Flow batteryA team of researchers at Case Western Reserve University is building a flow battery prototype to provide cleaner, cheaper power.

The team, co-led by ECS member Bob Savinell, is working to scale up the technology in order develop a practical, efficient energy storage device that can store excess electricity and potentially augment the grid in light of a shift toward renewables.

With a $1.17 million federal grant, the team has started to build a 1-kilowatt prototype with enough power to run various, high-powered household devices for six hours.

“Intermittent energy sources, such as solar and wind, combined with traditional sources of coal and nuclear power, are powering the grid. To meet peak demand, we often use less-efficient coal or gas-powered turbines,” says Savinell, ECS Fellow and editor of the Journal of The Electrochemical Society. “But if we can store excess energy and make it available at peak use, we can increase the overall efficiency and decrease the amount of carbon dioxide emitted and lower the cost of electricity.”

One of the biggest barriers preventing the large-scale use of electrochemical energy storage devices has been the cost. To address this, Savinell and his team have been developing the flow battery with cheaper materials, such as iron and water.

Additionally, the researchers state that flow batteries could be a safer alternative to lithium-ion batteries.

In recent years, energy storage has become one of the largest barriers in the widespread implementation of renewables. Flow batteries have become a contender in this field due to promising qualities.

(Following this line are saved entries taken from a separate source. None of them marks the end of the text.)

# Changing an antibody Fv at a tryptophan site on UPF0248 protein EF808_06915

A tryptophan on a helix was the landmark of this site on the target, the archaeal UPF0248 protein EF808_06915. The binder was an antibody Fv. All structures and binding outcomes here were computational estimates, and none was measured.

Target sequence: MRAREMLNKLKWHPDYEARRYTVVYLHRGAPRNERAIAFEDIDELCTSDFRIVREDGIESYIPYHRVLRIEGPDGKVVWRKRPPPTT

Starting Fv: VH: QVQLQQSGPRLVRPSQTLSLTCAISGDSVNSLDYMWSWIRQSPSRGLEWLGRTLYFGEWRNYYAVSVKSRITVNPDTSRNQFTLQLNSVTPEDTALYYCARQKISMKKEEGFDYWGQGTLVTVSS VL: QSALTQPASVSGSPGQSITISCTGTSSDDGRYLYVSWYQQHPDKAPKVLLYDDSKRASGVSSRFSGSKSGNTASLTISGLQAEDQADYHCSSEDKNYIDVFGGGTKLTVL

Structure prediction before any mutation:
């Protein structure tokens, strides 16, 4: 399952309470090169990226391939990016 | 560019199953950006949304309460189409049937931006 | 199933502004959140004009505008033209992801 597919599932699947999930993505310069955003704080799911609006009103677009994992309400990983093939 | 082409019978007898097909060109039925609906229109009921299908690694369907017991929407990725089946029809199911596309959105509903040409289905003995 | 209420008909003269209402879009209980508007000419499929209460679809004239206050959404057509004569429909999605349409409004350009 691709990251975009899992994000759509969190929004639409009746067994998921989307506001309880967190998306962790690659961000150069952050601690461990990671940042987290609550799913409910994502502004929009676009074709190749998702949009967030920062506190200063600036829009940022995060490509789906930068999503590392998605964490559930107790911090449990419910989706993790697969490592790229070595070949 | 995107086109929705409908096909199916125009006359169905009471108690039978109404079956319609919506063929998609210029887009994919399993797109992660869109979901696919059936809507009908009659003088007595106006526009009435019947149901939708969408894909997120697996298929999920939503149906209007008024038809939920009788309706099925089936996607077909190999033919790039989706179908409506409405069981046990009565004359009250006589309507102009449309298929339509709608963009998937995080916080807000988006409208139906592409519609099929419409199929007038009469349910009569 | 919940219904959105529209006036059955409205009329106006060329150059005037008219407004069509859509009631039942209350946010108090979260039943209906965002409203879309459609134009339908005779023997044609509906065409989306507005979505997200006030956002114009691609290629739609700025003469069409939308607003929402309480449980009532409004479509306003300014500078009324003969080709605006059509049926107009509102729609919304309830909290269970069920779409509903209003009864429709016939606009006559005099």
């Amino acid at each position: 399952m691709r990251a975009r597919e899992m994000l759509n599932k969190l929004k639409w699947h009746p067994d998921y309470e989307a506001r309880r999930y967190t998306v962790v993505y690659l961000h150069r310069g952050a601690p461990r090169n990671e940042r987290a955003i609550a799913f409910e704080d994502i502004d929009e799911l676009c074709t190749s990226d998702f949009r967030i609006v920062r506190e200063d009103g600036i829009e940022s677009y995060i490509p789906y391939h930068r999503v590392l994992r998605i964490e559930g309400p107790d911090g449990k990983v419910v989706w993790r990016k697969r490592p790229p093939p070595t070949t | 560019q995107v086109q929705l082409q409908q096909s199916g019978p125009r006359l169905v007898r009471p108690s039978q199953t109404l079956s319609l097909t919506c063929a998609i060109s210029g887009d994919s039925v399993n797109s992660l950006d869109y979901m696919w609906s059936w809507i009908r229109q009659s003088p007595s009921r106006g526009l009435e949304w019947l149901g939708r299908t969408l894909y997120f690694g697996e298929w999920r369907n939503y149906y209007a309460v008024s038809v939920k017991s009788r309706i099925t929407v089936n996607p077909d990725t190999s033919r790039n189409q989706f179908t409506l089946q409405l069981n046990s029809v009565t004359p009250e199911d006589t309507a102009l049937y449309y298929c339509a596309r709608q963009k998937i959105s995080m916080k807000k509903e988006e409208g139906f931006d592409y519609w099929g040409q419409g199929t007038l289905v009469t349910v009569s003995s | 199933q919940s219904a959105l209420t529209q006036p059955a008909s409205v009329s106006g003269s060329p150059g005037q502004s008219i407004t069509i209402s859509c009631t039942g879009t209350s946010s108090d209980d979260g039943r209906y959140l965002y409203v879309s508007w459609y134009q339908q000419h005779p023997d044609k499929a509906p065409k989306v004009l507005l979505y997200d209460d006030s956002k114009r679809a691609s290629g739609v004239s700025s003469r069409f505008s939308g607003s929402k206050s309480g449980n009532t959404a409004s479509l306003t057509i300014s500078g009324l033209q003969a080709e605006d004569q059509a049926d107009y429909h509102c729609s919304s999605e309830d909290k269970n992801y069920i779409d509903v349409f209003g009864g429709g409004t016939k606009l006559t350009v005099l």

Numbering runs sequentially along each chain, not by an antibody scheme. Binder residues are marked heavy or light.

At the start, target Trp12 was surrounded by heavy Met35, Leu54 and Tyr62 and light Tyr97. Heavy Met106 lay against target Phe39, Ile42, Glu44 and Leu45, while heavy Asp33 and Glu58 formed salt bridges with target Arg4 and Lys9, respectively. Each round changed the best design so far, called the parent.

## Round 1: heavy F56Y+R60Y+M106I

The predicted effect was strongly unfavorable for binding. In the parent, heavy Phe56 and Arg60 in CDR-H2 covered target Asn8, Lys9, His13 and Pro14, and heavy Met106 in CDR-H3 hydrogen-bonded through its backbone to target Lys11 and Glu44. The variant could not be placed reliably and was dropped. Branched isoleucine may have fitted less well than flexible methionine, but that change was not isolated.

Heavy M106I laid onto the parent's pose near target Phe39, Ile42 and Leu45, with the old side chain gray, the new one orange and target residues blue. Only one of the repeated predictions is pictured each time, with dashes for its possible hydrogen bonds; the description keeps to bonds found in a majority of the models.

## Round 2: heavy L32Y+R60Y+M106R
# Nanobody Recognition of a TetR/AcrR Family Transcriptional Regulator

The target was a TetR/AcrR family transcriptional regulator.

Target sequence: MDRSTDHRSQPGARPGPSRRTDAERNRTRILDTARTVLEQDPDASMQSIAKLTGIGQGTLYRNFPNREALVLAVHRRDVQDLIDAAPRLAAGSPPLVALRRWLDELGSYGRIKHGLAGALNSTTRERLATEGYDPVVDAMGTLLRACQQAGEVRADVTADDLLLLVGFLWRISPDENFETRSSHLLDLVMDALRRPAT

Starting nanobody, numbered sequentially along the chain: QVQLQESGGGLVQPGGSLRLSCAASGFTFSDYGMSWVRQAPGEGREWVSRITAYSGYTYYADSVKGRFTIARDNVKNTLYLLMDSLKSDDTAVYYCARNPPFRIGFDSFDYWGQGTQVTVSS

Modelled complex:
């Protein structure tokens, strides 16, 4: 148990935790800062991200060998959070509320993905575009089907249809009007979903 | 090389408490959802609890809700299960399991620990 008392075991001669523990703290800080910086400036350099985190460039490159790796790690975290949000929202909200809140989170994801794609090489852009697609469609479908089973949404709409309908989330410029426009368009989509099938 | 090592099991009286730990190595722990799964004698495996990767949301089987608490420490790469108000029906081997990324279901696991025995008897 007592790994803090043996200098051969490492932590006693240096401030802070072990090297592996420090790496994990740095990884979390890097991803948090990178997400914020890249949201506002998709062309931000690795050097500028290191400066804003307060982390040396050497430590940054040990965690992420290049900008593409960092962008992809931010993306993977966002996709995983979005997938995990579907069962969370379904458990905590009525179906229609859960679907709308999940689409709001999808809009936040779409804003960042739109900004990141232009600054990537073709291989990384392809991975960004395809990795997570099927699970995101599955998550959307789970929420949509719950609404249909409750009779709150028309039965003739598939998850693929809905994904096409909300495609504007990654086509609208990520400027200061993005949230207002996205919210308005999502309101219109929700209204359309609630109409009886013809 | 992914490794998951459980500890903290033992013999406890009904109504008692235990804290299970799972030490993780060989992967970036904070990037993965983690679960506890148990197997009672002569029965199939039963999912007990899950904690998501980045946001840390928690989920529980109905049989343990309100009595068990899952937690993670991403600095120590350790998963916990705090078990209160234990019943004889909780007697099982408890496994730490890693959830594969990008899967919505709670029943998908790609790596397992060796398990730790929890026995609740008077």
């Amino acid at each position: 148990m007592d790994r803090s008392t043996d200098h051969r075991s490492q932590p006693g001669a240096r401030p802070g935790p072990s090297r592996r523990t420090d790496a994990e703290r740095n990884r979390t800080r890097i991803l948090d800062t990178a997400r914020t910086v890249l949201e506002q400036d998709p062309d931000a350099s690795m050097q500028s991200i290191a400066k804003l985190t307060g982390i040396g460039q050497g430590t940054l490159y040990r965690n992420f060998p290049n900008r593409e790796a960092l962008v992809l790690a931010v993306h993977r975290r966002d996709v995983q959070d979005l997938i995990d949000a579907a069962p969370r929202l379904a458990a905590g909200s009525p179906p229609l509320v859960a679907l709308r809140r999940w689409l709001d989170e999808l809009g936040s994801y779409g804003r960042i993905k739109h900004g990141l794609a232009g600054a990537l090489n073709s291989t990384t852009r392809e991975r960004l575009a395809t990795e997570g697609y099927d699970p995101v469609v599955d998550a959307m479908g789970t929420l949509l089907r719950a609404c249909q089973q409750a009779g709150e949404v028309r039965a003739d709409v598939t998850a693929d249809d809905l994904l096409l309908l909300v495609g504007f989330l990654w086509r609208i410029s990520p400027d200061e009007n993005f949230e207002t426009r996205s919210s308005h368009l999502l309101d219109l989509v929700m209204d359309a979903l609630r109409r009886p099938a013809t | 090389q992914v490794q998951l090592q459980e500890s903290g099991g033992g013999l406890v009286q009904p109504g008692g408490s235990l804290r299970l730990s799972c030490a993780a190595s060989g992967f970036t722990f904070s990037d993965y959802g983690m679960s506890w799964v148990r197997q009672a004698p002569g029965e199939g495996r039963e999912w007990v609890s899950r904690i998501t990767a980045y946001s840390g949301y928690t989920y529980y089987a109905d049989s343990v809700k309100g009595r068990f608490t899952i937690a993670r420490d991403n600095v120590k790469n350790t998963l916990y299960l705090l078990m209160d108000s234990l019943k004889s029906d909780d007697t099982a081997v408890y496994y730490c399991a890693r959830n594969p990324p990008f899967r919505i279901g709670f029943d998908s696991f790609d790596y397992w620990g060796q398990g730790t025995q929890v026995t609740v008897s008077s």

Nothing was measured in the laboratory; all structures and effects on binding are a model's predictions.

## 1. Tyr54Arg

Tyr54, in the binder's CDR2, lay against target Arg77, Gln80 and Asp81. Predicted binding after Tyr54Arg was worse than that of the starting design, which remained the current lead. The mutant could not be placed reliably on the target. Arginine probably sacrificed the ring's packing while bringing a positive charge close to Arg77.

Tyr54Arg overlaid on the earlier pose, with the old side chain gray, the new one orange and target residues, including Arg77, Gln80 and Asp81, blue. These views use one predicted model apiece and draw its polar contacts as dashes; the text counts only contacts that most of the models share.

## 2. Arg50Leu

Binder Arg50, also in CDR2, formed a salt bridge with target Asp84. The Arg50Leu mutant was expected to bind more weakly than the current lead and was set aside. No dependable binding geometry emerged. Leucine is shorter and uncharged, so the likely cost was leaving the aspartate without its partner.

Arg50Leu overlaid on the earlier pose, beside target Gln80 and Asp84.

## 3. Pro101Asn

This from Case Western Reserve University:

In flow batteries, chemical reactants used to produce electrical energy are stored in two tanks, and the electrodes—which are not used as fuel—are housed in a separate chamber. Reactants are pumped through the cell stack, delivering electrons in one direction to charge the battery and to discharge the system in the other. Flow batteries can be built to produce or store a range of power, by increasing or decreasing the cells in the stack and size of reactant tanks.

Read the full article.

The prototype battery includes a stack of 10 cells and is expected to be about as large a desktop printer. The researchers replaced the conventional solid electrode with a slurry of flowing electrically conducting carbon particles.

“This technology has the potential to be very low-cost, very robust and environmentally benign,” Savinell says. “If the tanks leak, it’s not a catastrophe, and if you fall in a tank, you won’t get hurt.”